▶ _Exercise_
Of all the entries below, only the lines from the one with "F57D laid onto" up to and including the one with "Y52F near the target's Trp55 and Trp71." are to be duplicated exactly.

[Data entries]
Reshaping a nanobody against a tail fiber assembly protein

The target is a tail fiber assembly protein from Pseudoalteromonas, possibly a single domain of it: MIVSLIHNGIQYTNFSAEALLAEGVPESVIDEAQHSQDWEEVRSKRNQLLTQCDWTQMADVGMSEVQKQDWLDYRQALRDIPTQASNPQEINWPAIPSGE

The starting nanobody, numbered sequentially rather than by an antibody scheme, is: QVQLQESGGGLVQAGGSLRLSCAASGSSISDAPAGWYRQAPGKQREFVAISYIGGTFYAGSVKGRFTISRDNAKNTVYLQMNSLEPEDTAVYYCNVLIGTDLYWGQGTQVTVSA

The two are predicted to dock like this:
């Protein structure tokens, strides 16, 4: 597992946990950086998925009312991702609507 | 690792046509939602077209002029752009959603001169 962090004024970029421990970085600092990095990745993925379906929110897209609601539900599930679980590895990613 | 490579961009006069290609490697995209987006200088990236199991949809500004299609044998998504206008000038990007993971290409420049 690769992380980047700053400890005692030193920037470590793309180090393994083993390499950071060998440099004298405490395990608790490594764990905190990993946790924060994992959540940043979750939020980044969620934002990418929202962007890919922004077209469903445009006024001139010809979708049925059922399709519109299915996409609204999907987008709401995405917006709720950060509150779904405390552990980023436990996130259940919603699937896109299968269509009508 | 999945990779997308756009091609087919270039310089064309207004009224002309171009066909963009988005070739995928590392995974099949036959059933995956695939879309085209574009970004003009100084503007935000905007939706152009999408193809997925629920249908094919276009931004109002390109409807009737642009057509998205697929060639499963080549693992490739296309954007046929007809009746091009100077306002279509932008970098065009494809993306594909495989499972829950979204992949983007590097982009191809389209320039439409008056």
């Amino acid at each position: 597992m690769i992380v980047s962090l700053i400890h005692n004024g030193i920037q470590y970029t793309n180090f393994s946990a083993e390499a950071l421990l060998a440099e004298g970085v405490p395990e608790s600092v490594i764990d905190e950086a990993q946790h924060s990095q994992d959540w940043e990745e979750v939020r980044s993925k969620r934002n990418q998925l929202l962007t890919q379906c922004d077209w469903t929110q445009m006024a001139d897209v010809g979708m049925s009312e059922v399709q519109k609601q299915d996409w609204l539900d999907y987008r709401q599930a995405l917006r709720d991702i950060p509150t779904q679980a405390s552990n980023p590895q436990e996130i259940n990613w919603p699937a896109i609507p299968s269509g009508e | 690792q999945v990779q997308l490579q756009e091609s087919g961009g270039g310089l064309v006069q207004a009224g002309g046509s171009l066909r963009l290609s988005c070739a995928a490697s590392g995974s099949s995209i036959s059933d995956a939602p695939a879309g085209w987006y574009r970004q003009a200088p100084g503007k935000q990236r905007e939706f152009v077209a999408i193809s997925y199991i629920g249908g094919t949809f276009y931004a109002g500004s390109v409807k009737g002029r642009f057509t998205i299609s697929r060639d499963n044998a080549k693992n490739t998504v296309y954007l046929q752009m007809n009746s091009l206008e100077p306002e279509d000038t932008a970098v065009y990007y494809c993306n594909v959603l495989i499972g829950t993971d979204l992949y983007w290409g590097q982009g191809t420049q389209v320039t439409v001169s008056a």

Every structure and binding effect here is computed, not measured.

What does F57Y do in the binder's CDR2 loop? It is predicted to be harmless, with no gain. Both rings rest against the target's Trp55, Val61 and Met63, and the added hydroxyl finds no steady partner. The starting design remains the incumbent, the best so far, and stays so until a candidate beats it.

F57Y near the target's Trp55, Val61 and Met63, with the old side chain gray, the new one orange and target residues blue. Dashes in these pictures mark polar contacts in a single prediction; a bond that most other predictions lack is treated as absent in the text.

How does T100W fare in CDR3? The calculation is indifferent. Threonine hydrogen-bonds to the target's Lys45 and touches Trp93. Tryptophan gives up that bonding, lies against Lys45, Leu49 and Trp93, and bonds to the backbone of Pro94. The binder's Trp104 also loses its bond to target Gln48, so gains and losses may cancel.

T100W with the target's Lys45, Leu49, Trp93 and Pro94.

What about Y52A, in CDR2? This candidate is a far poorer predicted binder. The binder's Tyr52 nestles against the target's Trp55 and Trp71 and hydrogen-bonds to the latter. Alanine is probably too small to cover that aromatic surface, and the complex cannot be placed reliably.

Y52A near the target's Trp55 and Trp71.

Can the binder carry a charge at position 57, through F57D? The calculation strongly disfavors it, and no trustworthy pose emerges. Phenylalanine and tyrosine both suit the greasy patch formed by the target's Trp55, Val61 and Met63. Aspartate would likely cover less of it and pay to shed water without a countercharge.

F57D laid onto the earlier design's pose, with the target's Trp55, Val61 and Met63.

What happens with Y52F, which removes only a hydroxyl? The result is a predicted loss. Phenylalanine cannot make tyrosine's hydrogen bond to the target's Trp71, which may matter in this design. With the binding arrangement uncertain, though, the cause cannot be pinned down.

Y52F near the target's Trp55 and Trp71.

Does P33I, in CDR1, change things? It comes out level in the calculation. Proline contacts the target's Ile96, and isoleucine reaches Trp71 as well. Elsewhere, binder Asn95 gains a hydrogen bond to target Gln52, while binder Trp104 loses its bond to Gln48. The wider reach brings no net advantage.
* * *
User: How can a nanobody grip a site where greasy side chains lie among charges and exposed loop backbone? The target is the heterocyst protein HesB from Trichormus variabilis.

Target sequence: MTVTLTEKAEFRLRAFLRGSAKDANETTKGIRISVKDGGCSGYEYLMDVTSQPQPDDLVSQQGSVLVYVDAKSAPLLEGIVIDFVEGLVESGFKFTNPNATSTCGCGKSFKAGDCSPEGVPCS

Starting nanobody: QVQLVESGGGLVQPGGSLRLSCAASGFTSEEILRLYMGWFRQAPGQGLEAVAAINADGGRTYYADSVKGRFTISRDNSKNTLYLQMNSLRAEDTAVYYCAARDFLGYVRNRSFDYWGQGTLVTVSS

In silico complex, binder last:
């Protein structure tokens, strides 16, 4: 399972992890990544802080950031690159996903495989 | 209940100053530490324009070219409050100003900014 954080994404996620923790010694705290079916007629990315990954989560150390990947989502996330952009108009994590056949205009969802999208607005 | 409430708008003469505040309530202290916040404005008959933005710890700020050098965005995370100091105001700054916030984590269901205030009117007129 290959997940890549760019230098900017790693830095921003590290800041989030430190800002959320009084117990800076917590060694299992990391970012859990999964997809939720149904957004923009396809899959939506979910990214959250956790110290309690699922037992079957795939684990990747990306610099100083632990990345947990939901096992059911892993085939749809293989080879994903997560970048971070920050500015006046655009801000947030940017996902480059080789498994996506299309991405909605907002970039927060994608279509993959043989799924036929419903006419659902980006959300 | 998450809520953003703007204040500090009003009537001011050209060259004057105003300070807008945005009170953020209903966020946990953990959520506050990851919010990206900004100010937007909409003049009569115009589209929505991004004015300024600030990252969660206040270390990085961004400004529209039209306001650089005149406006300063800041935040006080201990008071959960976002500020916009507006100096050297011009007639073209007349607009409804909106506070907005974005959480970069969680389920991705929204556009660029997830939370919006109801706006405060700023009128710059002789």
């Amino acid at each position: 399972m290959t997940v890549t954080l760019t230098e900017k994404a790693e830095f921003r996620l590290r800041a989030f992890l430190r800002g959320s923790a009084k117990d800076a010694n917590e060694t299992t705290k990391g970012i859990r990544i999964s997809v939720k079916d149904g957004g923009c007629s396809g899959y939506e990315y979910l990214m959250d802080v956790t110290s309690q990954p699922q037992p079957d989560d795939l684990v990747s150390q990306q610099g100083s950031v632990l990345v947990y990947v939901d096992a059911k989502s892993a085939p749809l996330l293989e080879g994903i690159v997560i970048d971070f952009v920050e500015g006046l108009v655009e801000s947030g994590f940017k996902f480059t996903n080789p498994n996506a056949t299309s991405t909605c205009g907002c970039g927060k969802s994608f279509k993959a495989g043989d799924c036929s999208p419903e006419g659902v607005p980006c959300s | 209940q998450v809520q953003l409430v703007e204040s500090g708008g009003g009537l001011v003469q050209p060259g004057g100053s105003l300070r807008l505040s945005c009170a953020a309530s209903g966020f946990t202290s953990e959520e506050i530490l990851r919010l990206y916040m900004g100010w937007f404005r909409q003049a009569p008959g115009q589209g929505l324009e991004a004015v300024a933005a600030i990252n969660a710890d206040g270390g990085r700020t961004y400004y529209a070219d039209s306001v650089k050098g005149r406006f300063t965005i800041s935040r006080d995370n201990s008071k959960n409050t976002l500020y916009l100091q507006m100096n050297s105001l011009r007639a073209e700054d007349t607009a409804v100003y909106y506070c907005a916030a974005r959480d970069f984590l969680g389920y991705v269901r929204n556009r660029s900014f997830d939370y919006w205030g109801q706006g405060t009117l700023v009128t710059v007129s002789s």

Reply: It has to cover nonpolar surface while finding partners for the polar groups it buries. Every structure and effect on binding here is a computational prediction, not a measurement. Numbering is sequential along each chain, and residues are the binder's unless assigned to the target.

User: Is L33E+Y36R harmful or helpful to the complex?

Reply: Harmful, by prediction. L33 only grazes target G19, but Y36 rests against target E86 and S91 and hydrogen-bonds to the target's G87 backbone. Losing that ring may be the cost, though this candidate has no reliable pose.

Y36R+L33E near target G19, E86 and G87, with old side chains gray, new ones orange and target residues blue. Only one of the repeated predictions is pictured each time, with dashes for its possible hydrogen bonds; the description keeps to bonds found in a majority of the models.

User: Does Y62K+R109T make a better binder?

▶ _Written response_
F57D laid onto the earlier design's pose, with the target's Trp55, Val61 and Met63.

What happens with Y52F, which removes only a hydroxyl? The result is a predicted loss. Phenylalanine cannot make tyrosine's hydrogen bond to the target's Trp71, which may matter in this design. With the binding arrangement uncertain, though, the cause cannot be pinned down.

Y52F near the target's Trp55 and Trp71.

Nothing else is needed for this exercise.